In practice, more than half the accused persons who set out to lick the spoon lose their nerve while the spoon is in the fire, and voluntarily confess to their guilt without blistering their tongues. A further twenty-five per cent probably blister their tongues, and twenty-five per cent are declared innocent. The efficiency of the process depends, of course, entirely on the skill of the "mubesha." The days of the "true light of God" are doubtless numbered, and in the full glare of modern democracy and (doubtless) enlightenment, the little red-hot spoon will soon vanish. Before it does so, I cannot resist paying a tribute to the skill of those who practise this infamous superstition, and to the considerable number of miscarriages of justice which were by this means avoided.

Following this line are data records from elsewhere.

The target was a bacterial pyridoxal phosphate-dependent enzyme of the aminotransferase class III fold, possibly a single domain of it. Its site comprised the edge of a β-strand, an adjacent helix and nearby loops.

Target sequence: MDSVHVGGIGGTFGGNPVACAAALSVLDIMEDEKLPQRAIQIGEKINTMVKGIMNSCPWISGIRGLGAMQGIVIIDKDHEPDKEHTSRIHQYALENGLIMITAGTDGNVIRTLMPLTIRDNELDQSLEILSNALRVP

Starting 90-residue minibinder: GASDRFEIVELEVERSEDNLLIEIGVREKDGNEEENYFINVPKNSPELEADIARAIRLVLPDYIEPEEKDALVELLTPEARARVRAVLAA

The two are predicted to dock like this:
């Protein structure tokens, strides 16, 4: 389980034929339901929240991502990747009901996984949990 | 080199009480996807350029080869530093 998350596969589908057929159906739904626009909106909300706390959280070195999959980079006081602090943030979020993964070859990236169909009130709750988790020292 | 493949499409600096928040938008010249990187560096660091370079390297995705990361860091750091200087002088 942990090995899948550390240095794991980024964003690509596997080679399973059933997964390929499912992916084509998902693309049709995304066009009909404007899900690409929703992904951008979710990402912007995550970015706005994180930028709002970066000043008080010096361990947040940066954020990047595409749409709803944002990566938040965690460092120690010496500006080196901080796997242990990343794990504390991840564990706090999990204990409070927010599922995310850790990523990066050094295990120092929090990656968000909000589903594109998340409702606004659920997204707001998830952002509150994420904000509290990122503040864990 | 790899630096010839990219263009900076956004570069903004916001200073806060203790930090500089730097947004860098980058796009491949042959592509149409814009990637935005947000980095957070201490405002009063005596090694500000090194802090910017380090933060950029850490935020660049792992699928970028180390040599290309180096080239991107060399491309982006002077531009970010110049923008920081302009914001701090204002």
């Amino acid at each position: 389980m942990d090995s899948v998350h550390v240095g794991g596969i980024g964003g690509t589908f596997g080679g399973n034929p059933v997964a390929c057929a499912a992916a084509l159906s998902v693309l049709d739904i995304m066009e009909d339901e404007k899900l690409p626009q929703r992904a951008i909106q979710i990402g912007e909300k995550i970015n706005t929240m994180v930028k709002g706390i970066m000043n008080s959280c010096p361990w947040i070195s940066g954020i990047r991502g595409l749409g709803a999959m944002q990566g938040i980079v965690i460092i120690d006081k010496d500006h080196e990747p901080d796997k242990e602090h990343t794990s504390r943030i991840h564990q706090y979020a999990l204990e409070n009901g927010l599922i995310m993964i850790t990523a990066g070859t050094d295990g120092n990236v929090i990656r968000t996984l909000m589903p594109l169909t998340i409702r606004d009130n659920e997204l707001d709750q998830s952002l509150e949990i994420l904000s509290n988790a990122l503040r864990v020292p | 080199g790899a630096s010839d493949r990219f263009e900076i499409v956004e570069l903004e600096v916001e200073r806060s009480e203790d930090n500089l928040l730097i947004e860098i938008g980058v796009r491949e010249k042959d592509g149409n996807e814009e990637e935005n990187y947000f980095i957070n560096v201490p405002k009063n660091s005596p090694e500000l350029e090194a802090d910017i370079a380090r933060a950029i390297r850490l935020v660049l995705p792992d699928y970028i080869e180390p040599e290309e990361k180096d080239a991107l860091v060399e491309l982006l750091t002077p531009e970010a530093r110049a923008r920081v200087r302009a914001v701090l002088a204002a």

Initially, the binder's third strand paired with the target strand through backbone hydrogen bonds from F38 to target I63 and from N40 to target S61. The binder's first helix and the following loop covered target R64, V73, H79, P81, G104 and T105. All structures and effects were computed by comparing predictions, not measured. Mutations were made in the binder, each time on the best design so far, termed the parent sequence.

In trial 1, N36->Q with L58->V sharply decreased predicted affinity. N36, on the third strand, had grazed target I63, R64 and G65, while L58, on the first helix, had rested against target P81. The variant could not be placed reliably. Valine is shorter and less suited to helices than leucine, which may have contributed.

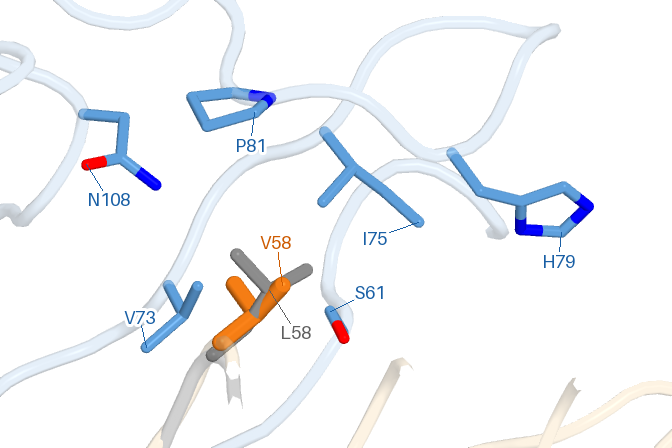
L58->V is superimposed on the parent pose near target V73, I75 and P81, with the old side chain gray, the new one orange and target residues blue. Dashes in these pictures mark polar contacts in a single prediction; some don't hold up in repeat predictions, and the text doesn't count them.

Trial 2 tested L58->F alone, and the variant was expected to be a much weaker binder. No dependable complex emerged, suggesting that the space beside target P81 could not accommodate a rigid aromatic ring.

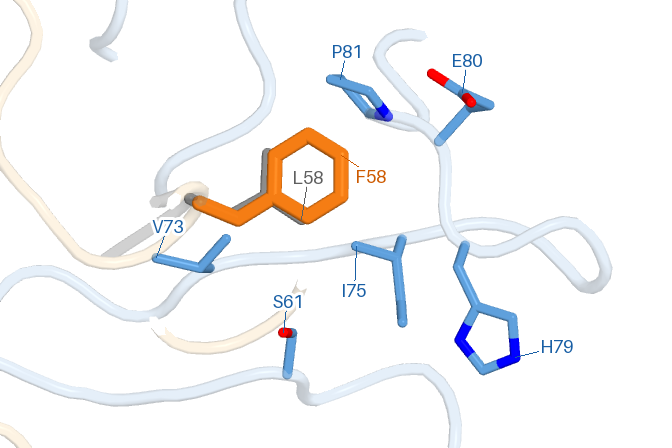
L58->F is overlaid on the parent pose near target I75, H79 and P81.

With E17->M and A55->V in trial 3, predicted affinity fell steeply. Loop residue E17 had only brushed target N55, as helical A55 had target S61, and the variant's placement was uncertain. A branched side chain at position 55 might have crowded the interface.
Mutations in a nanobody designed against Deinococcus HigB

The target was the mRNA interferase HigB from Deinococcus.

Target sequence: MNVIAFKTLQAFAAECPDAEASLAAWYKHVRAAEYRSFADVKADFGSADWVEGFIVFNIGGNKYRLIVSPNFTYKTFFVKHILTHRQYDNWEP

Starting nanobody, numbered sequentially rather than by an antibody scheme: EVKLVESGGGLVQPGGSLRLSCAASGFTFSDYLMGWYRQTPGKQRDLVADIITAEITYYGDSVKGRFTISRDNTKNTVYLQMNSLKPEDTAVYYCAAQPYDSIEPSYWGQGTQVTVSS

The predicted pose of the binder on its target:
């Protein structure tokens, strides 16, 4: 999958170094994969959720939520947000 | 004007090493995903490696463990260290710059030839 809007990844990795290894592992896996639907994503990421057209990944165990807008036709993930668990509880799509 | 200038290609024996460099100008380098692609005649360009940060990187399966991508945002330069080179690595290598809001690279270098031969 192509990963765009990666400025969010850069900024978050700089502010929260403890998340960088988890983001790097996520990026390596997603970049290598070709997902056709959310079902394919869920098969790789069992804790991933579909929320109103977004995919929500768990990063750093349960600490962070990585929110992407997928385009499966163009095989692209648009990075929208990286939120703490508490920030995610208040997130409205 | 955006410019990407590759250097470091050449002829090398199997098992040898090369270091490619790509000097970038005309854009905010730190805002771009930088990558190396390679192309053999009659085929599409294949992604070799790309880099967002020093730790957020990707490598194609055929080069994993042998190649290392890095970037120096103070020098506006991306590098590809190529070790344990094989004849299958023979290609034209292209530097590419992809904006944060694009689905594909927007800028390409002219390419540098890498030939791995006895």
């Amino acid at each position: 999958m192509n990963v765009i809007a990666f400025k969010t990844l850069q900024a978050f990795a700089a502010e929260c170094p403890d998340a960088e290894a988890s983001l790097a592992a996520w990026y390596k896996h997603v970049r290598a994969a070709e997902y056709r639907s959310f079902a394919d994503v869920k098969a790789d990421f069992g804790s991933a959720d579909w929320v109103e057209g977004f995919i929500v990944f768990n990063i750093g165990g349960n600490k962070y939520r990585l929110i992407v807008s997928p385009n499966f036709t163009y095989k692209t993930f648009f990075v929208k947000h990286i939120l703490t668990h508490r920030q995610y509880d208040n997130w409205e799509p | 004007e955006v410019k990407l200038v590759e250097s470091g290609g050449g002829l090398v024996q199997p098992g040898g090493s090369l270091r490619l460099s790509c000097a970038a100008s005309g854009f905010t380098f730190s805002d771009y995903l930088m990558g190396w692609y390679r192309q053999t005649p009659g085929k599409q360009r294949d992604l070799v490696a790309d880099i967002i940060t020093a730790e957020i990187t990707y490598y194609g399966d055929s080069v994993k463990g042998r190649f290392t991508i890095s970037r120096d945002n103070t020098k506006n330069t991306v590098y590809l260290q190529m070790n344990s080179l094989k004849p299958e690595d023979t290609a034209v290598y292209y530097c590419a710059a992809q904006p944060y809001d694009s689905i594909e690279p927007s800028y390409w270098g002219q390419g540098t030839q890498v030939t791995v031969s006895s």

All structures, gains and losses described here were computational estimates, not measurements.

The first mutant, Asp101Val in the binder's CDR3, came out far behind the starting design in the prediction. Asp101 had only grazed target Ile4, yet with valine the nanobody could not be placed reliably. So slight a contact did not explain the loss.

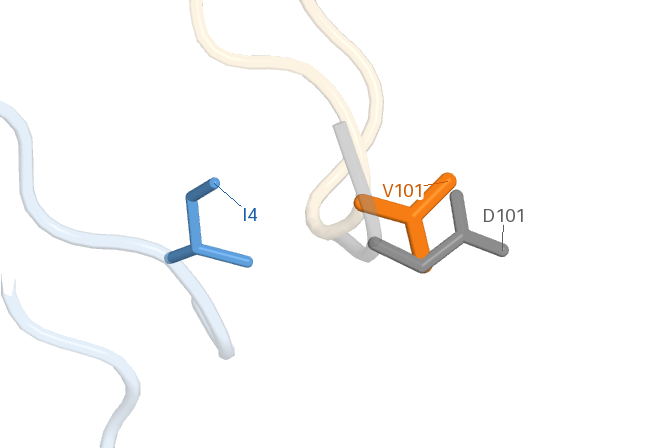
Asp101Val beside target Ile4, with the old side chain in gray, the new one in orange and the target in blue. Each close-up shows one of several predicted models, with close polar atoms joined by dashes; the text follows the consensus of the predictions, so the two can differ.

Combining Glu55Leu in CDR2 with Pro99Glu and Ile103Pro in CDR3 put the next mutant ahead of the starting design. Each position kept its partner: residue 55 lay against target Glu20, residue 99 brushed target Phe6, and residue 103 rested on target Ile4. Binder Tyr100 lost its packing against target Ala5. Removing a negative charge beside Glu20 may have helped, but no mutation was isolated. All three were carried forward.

The quasiscientific explanation of the ordeal is that stress would cause the mouth of liar to dry up, hence increasing the possibility of a burn. However, the stress of the ordeal could just as easily cause the same physical symptoms in an innocent person.

Like many trials by ordeal, correct results depend on the judge being able to swap out the testing item right before use if the judge believes the person to be innocent.

==In popular culture==
Recent interest in the Bisha'a stems from two contemporary Israeli films which portray it: Yellow Asphalt (2001) and Bisha: The Awesome Fire Test (2002).